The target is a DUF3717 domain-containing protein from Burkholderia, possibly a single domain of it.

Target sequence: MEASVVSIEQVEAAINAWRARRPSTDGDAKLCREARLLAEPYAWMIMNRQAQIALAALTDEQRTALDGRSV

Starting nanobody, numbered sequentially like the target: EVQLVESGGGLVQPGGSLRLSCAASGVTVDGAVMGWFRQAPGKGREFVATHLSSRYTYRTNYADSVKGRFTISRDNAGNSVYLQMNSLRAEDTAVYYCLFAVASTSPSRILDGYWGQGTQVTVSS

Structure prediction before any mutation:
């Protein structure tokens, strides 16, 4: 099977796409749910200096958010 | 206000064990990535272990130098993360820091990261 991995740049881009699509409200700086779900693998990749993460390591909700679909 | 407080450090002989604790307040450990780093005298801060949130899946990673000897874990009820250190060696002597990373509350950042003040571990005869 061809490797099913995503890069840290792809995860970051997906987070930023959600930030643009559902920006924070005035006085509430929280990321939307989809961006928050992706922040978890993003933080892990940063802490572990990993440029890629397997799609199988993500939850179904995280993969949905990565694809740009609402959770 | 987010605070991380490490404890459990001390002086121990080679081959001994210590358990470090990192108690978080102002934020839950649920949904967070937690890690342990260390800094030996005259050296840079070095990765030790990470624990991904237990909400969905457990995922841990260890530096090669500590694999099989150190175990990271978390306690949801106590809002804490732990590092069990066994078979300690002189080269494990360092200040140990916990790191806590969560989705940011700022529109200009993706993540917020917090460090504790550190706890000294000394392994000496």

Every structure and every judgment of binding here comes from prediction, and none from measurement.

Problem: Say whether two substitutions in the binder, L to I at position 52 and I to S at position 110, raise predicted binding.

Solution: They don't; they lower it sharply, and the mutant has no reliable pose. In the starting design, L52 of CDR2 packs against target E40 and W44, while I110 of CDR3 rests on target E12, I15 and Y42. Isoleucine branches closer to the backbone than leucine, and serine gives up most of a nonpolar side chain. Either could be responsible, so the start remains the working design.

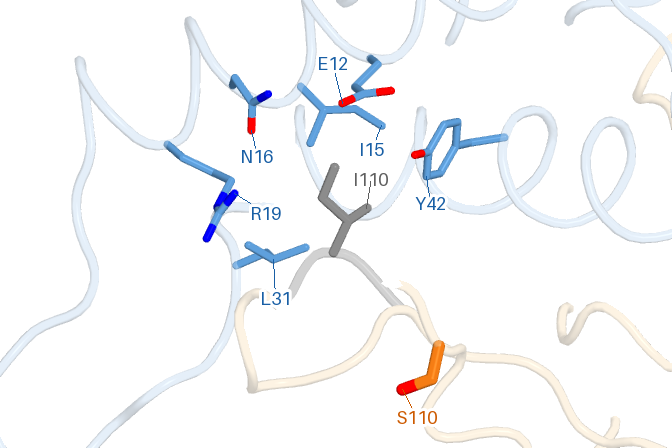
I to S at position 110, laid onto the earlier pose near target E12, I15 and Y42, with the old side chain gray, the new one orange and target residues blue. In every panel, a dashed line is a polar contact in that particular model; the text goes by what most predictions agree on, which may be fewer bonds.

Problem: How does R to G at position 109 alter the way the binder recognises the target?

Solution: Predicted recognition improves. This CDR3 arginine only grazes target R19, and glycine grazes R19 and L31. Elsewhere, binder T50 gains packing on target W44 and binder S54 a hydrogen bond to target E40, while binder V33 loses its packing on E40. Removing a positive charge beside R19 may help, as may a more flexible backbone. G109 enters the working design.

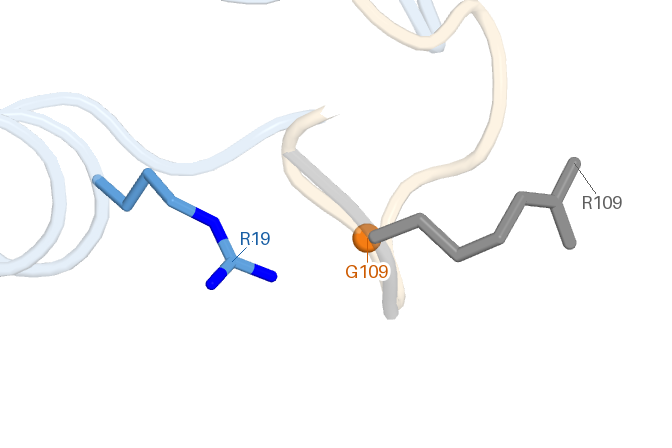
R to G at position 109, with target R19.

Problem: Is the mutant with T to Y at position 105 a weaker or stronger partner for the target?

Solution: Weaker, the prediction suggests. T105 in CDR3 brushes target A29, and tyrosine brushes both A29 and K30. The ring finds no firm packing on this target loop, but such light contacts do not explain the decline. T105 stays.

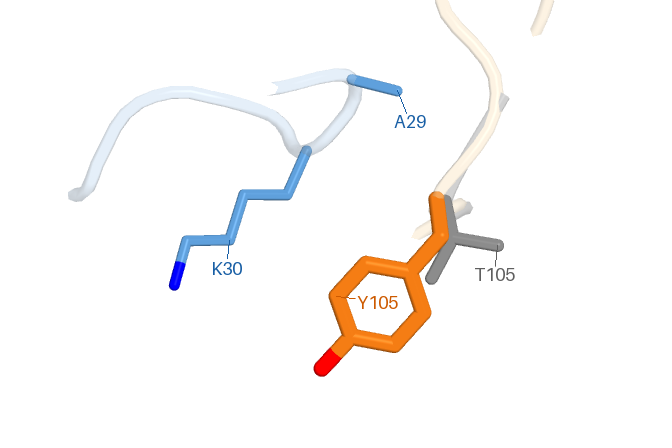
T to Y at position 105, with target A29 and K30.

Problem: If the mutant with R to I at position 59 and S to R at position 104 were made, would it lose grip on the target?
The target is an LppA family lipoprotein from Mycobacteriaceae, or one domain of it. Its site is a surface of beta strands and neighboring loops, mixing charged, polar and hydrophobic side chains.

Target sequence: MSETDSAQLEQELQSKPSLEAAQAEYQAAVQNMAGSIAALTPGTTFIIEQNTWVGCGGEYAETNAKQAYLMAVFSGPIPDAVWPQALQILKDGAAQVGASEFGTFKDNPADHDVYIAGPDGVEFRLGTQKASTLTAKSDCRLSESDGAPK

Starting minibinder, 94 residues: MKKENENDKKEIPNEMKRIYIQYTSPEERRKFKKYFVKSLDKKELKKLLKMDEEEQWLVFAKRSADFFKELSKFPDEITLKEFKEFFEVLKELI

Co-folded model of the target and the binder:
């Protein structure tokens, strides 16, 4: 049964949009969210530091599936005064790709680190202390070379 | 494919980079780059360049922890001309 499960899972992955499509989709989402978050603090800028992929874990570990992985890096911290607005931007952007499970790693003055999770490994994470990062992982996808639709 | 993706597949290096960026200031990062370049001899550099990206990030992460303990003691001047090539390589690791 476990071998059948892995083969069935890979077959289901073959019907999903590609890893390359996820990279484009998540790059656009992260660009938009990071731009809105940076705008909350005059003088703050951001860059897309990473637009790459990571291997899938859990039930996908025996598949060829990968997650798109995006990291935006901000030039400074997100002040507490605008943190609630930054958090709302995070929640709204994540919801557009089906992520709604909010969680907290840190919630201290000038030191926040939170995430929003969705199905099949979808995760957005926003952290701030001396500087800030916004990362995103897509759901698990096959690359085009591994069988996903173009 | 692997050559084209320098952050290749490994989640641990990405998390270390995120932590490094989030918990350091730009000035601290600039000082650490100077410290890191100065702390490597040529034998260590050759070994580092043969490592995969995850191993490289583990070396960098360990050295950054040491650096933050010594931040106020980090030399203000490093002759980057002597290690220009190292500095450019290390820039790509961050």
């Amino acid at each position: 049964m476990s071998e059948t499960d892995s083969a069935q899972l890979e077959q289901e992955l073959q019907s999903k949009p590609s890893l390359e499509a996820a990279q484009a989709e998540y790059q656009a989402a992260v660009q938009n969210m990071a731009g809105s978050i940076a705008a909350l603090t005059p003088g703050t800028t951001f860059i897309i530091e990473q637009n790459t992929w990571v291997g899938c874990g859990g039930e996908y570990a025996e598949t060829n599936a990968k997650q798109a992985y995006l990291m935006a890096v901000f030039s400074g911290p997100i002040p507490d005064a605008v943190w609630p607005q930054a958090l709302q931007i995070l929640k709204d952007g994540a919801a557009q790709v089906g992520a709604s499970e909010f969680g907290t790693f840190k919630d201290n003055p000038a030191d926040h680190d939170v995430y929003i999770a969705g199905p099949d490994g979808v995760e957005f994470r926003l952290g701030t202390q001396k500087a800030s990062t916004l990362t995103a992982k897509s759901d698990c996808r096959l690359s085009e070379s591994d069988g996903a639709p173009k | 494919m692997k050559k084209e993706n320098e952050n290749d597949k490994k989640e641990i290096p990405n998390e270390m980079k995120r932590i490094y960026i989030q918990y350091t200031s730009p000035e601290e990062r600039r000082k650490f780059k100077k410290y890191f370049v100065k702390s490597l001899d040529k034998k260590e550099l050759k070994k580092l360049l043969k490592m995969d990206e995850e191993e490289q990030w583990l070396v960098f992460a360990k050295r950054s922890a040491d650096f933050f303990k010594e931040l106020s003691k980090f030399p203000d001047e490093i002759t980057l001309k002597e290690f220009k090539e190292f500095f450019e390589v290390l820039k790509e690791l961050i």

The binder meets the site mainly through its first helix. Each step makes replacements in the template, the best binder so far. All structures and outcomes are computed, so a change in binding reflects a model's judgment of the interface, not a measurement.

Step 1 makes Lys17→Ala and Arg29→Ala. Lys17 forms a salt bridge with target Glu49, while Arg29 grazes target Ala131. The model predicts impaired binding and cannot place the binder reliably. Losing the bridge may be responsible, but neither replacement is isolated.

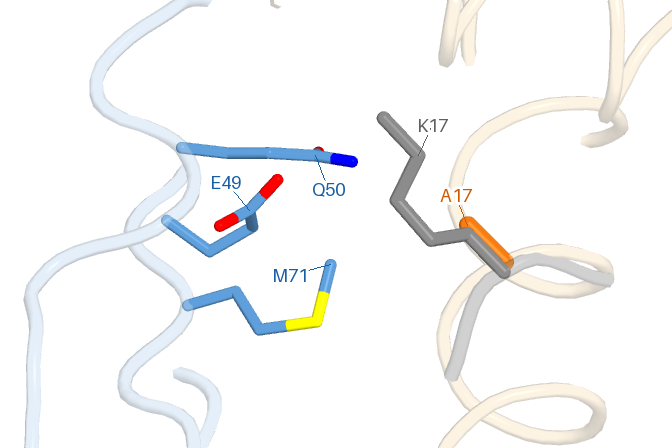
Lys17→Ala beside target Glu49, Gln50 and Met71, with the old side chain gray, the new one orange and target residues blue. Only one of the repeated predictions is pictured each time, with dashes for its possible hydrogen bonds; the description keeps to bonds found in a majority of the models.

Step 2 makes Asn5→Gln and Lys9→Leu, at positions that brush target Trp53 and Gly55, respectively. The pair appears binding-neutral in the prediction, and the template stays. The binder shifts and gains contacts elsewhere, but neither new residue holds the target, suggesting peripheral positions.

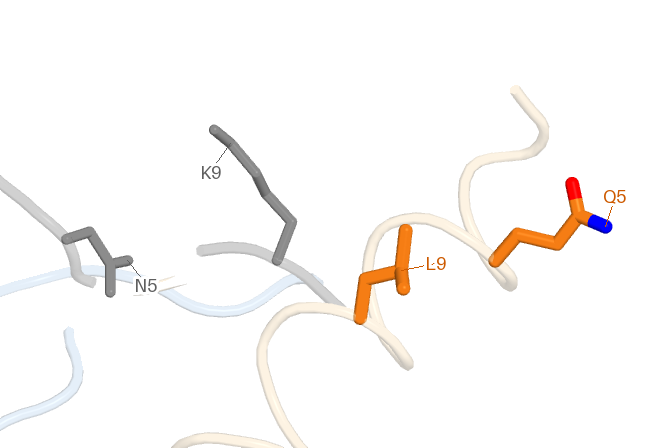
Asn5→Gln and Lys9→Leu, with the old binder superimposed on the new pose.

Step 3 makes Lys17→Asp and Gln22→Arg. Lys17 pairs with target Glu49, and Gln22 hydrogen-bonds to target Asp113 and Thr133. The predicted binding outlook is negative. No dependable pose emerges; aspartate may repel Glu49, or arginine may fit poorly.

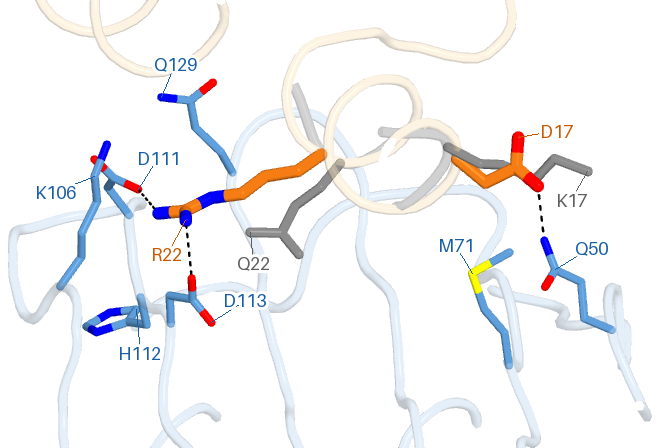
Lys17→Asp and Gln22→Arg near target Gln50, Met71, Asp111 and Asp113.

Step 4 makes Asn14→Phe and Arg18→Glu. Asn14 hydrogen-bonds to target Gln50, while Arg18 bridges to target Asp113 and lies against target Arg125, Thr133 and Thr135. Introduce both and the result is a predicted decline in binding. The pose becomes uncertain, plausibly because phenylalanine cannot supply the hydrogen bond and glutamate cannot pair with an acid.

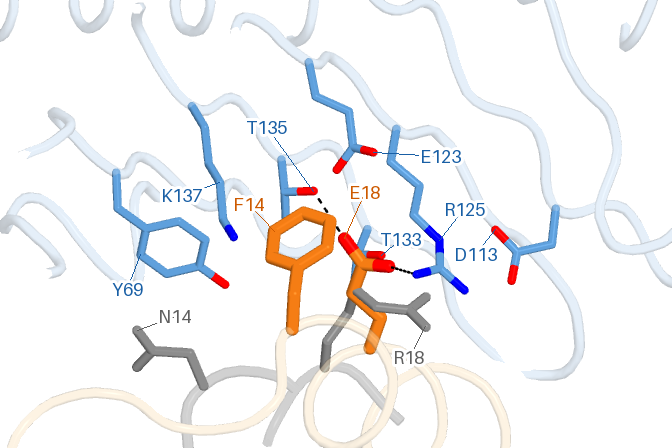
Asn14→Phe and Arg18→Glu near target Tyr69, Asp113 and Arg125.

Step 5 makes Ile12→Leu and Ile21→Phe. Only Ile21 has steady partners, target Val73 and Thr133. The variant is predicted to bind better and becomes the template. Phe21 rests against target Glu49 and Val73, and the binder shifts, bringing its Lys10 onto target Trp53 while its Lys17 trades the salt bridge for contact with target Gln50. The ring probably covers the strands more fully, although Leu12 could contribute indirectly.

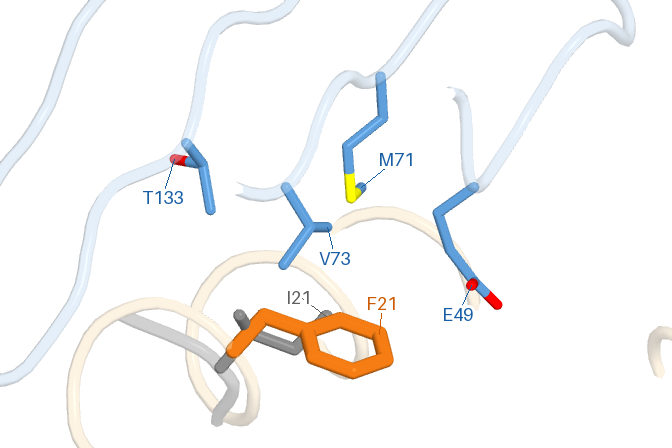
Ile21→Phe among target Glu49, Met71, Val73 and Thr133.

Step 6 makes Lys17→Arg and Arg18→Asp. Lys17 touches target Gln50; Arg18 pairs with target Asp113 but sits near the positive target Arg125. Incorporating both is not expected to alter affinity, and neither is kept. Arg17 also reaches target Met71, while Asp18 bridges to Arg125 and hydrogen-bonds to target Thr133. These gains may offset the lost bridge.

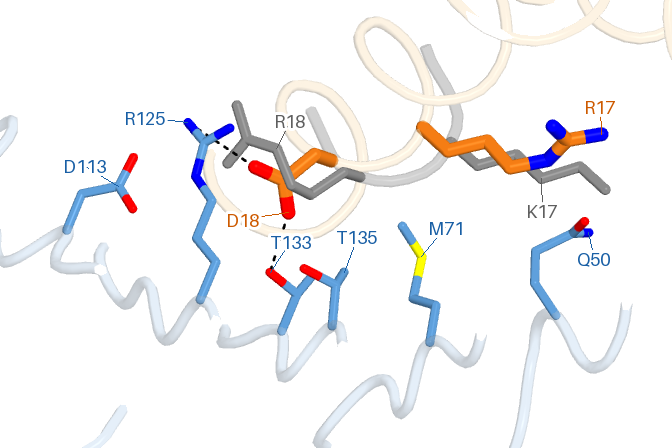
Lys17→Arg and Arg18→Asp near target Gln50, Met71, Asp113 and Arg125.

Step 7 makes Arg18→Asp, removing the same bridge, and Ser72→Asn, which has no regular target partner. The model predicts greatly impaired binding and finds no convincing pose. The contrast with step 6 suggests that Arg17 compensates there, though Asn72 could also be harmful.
+++
INSTRUCTIONS FOR THE TASK:
Present each line from the listing that holds the string "stays".

SOLUTION FOR THIS TASK:
Solution: Weaker, the prediction suggests. T105 in CDR3 brushes target A29, and tyrosine brushes both A29 and K30. The ring finds no firm packing on this target loop, but such light contacts do not explain the decline. T105 stays.
Step 2 makes Asn5→Gln and Lys9→Leu, at positions that brush target Trp53 and Gly55, respectively. The pair appears binding-neutral in the prediction, and the template stays. The binder shifts and gains contacts elsewhere, but neither new residue holds the target, suggesting peripheral positions.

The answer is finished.